The problem:
Given the material below, output exactly the lines from the line with "p.Phe54Met/p.Leu56Pro overlaid on" to the line with "Result: They strongly", both ends included, and no other lines.

▼

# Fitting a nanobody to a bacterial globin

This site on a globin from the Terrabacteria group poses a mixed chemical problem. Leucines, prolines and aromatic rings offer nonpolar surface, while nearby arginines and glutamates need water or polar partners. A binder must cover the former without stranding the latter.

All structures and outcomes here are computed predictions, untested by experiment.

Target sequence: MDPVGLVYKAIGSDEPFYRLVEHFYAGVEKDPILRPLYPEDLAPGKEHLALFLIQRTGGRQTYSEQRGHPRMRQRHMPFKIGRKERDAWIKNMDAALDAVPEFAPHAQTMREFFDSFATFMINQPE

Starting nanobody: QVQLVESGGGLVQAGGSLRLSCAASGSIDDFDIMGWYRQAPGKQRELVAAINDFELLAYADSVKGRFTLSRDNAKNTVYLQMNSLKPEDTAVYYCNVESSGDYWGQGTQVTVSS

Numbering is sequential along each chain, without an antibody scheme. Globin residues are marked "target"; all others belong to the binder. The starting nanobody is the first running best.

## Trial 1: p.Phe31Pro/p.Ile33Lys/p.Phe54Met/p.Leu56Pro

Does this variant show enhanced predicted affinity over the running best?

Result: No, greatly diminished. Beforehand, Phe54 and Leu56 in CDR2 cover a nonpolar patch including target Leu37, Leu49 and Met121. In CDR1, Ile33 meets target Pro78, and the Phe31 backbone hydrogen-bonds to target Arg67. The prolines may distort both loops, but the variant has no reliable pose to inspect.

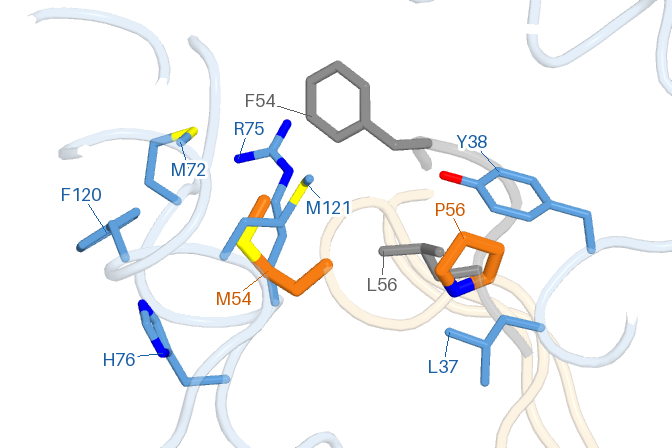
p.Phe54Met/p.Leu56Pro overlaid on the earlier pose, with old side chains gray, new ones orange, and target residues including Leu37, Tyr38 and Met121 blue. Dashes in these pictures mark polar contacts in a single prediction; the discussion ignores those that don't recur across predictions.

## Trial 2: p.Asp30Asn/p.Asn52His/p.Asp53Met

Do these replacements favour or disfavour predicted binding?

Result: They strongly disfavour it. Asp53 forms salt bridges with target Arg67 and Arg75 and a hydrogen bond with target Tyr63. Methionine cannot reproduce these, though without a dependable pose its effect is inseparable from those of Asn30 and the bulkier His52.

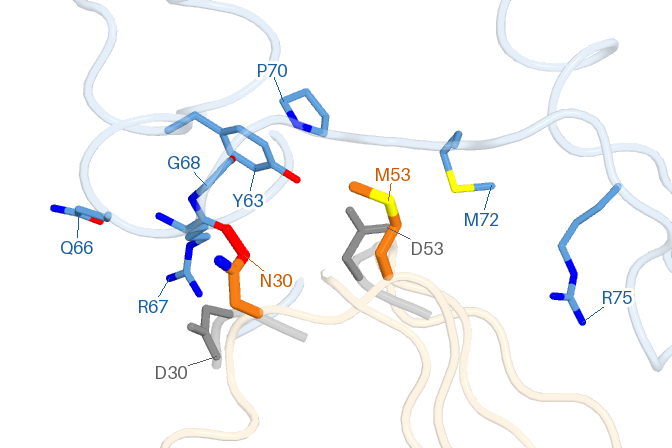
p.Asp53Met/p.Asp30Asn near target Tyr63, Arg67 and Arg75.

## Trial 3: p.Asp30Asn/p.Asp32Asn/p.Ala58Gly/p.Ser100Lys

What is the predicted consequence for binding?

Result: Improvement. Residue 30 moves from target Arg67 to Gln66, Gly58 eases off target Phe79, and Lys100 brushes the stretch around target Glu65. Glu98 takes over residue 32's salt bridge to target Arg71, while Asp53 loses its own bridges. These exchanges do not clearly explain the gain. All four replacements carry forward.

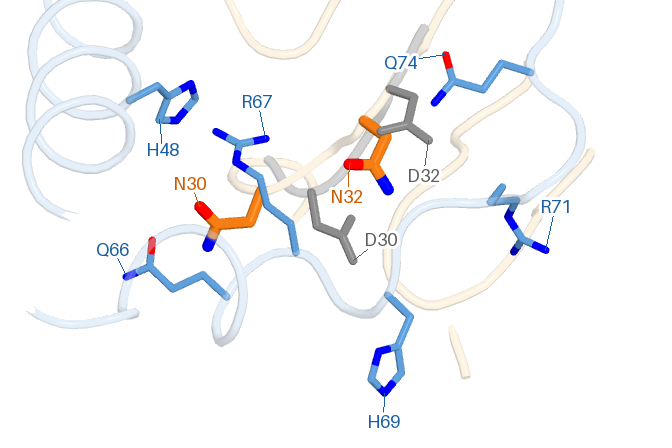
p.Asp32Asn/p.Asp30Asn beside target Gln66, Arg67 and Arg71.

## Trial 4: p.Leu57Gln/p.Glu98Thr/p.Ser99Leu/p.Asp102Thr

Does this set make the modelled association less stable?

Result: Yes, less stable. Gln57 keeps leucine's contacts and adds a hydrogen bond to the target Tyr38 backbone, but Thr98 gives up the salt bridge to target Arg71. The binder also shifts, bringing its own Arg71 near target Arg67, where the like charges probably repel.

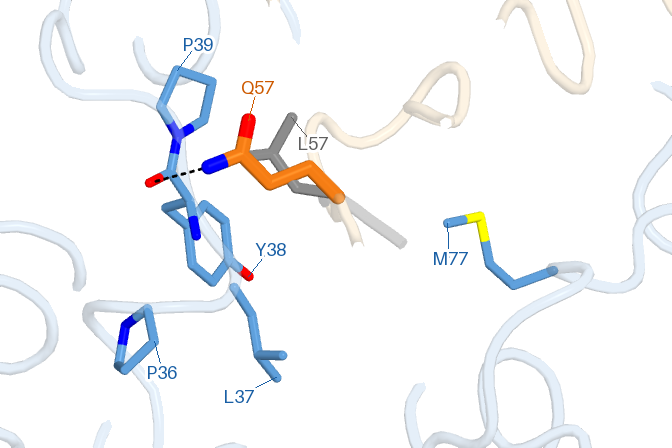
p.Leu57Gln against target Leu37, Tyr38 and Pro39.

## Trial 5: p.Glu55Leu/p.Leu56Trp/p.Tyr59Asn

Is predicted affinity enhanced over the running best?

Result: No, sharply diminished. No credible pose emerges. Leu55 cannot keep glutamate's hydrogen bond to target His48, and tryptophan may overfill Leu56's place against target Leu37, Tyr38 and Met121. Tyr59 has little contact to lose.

▲
▼

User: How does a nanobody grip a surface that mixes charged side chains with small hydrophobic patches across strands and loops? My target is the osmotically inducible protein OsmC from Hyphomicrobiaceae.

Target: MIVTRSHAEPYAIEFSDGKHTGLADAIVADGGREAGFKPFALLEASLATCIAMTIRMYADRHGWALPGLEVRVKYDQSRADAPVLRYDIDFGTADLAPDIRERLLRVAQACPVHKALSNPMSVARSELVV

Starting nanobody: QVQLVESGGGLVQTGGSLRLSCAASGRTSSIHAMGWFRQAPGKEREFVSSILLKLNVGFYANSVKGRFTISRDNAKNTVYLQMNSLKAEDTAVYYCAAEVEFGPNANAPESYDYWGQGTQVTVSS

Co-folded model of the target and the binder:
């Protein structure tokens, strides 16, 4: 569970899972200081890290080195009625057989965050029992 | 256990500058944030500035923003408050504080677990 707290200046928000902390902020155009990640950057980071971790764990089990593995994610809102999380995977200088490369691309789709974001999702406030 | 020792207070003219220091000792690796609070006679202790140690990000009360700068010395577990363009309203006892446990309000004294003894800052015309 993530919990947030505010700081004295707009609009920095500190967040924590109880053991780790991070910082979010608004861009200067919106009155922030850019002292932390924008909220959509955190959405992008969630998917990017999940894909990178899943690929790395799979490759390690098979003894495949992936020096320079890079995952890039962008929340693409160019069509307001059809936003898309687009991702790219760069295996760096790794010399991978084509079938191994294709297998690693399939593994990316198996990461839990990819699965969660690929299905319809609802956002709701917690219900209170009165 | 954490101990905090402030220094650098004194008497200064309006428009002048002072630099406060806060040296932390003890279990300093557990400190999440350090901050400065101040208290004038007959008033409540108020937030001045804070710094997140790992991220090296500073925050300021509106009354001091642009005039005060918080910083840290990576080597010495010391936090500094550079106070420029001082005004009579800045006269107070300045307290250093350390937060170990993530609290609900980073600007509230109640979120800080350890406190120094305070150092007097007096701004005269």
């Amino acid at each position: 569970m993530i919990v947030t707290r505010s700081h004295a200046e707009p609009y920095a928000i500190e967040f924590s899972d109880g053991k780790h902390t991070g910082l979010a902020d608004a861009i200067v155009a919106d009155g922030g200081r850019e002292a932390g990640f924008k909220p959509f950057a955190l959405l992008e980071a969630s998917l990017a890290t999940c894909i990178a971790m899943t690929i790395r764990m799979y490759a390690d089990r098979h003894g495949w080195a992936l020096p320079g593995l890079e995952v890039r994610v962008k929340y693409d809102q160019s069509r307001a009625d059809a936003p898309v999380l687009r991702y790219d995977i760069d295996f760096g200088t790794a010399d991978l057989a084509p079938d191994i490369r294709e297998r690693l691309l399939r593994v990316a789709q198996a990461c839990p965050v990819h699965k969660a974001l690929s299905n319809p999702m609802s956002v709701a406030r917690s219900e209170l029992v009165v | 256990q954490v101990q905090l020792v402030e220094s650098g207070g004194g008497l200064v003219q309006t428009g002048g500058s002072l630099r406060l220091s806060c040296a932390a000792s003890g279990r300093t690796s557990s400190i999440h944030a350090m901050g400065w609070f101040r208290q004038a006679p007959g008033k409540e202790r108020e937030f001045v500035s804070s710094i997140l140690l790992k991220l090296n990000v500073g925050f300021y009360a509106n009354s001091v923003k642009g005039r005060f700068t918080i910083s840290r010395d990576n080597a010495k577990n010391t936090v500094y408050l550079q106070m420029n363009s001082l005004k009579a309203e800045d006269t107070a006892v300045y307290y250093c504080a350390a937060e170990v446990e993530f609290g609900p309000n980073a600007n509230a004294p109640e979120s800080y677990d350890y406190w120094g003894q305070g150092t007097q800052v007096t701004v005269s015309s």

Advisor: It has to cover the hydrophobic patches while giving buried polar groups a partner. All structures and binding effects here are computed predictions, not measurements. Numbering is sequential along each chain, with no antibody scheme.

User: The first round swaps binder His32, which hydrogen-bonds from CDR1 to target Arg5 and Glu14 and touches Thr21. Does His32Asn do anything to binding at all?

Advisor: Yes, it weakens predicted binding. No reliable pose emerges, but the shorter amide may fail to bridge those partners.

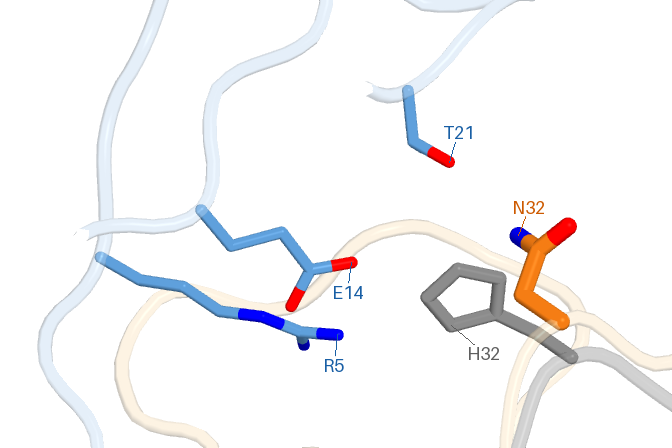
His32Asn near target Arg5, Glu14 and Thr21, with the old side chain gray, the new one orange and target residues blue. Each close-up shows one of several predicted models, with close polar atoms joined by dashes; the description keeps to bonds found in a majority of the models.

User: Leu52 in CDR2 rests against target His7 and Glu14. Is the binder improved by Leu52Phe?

▲

Exercise response:
p.Phe54Met/p.Leu56Pro overlaid on the earlier pose, with old side chains gray, new ones orange, and target residues including Leu37, Tyr38 and Met121 blue. Dashes in these pictures mark polar contacts in a single prediction; the discussion ignores those that don't recur across predictions.

## Trial 2: p.Asp30Asn/p.Asn52His/p.Asp53Met

Do these replacements favour or disfavour predicted binding?

Result: They strongly disfavour it. Asp53 forms salt bridges with target Arg67 and Arg75 and a hydrogen bond with target Tyr63. Methionine cannot reproduce these, though without a dependable pose its effect is inseparable from those of Asn30 and the bulkier His52.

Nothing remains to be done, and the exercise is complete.